[Dataset records]
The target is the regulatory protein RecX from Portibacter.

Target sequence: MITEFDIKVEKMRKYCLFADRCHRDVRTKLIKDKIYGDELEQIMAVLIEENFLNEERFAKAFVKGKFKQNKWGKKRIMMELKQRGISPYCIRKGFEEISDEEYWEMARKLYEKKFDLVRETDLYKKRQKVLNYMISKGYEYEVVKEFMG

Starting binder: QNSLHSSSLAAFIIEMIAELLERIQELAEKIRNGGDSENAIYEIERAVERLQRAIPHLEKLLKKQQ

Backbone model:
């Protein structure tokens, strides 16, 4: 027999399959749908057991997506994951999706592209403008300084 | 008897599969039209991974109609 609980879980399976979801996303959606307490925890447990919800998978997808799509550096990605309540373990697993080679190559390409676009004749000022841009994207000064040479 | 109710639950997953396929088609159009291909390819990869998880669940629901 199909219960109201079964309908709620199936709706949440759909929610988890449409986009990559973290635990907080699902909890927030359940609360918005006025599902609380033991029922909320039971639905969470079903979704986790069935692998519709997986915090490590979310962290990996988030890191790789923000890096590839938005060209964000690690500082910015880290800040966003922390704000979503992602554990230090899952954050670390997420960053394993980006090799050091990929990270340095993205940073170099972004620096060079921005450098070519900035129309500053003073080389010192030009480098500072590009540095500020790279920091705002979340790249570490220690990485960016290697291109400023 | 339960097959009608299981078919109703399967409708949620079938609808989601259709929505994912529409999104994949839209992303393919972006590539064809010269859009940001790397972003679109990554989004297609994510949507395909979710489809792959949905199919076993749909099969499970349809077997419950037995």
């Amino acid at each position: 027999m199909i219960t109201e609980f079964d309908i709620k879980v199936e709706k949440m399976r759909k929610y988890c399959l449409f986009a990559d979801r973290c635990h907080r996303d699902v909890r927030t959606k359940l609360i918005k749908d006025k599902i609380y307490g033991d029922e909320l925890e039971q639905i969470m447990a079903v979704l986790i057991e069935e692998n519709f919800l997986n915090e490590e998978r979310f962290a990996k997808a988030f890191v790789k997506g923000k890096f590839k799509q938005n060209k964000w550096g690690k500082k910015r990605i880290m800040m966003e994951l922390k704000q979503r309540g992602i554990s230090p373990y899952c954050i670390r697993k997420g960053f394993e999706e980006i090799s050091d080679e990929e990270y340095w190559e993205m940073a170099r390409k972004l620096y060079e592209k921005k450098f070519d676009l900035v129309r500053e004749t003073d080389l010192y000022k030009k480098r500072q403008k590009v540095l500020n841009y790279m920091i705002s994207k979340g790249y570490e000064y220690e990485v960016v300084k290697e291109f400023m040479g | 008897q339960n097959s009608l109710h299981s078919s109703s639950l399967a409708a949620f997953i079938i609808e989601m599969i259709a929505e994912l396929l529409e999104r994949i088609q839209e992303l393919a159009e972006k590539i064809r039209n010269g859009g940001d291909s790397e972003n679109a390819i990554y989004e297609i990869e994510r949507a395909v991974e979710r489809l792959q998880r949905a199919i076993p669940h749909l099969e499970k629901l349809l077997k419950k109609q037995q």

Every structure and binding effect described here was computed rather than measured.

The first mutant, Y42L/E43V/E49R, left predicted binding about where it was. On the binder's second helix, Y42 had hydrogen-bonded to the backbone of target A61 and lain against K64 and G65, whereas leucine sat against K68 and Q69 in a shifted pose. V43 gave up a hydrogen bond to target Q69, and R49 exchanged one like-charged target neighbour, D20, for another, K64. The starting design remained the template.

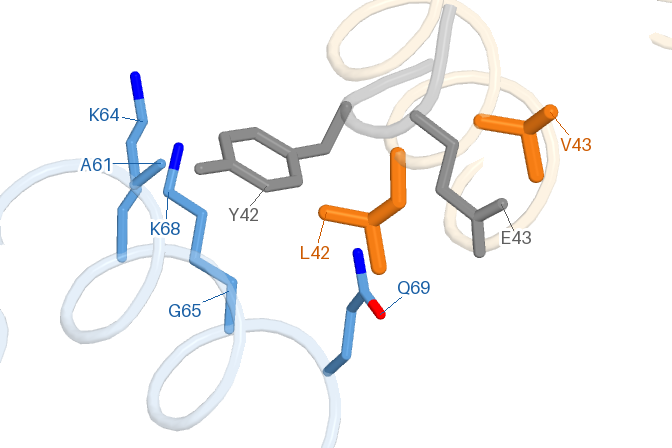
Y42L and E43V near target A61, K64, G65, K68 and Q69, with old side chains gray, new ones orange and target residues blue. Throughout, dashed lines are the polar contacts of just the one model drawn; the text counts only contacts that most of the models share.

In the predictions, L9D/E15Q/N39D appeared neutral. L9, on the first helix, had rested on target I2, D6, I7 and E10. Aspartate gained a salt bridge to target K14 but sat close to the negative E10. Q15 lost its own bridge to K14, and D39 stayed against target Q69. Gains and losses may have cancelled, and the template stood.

#### Problem statement
When you retype the records, keep every word exactly as written and exclude the pictures.

#### Solution
The target is the regulatory protein RecX from Portibacter.

Target sequence: MITEFDIKVEKMRKYCLFADRCHRDVRTKLIKDKIYGDELEQIMAVLIEENFLNEERFAKAFVKGKFKQNKWGKKRIMMELKQRGISPYCIRKGFEEISDEEYWEMARKLYEKKFDLVRETDLYKKRQKVLNYMISKGYEYEVVKEFMG

Starting binder: QNSLHSSSLAAFIIEMIAELLERIQELAEKIRNGGDSENAIYEIERAVERLQRAIPHLEKLLKKQQ

Backbone model:
């Protein structure tokens, strides 16, 4: 027999399959749908057991997506994951999706592209403008300084 | 008897599969039209991974109609 609980879980399976979801996303959606307490925890447990919800998978997808799509550096990605309540373990697993080679190559390409676009004749000022841009994207000064040479 | 109710639950997953396929088609159009291909390819990869998880669940629901 199909219960109201079964309908709620199936709706949440759909929610988890449409986009990559973290635990907080699902909890927030359940609360918005006025599902609380033991029922909320039971639905969470079903979704986790069935692998519709997986915090490590979310962290990996988030890191790789923000890096590839938005060209964000690690500082910015880290800040966003922390704000979503992602554990230090899952954050670390997420960053394993980006090799050091990929990270340095993205940073170099972004620096060079921005450098070519900035129309500053003073080389010192030009480098500072590009540095500020790279920091705002979340790249570490220690990485960016290697291109400023 | 339960097959009608299981078919109703399967409708949620079938609808989601259709929505994912529409999104994949839209992303393919972006590539064809010269859009940001790397972003679109990554989004297609994510949507395909979710489809792959949905199919076993749909099969499970349809077997419950037995």
């Amino acid at each position: 027999m199909i219960t109201e609980f079964d309908i709620k879980v199936e709706k949440m399976r759909k929610y988890c399959l449409f986009a990559d979801r973290c635990h907080r996303d699902v909890r927030t959606k359940l609360i918005k749908d006025k599902i609380y307490g033991d029922e909320l925890e039971q639905i969470m447990a079903v979704l986790i057991e069935e692998n519709f919800l997986n915090e490590e998978r979310f962290a990996k997808a988030f890191v790789k997506g923000k890096f590839k799509q938005n060209k964000w550096g690690k500082k910015r990605i880290m800040m966003e994951l922390k704000q979503r309540g992602i554990s230090p373990y899952c954050i670390r697993k997420g960053f394993e999706e980006i090799s050091d080679e990929e990270y340095w190559e993205m940073a170099r390409k972004l620096y060079e592209k921005k450098f070519d676009l900035v129309r500053e004749t003073d080389l010192y000022k030009k480098r500072q403008k590009v540095l500020n841009y790279m920091i705002s994207k979340g790249y570490e000064y220690e990485v960016v300084k290697e291109f400023m040479g | 008897q339960n097959s009608l109710h299981s078919s109703s639950l399967a409708a949620f997953i079938i609808e989601m599969i259709a929505e994912l396929l529409e999104r994949i088609q839209e992303l393919a159009e972006k590539i064809r039209n010269g859009g940001d291909s790397e972003n679109a390819i990554y989004e297609i990869e994510r949507a395909v991974e979710r489809l792959q998880r949905a199919i076993p669940h749909l099969e499970k629901l349809l077997k419950k109609q037995q």

Every structure and binding effect described here was computed rather than measured.

The first mutant, Y42L/E43V/E49R, left predicted binding about where it was. On the binder's second helix, Y42 had hydrogen-bonded to the backbone of target A61 and lain against K64 and G65, whereas leucine sat against K68 and Q69 in a shifted pose. V43 gave up a hydrogen bond to target Q69, and R49 exchanged one like-charged target neighbour, D20, for another, K64. The starting design remained the template.

Y42L and E43V near target A61, K64, G65, K68 and Q69, with old side chains gray, new ones orange and target residues blue. Throughout, dashed lines are the polar contacts of just the one model drawn; the text counts only contacts that most of the models share.

In the predictions, L9D/E15Q/N39D appeared neutral. L9, on the first helix, had rested on target I2, D6, I7 and E10. Aspartate gained a salt bridge to target K14 but sat close to the negative E10. Q15 lost its own bridge to K14, and D39 stayed against target Q69. Gains and losses may have cancelled, and the template stood.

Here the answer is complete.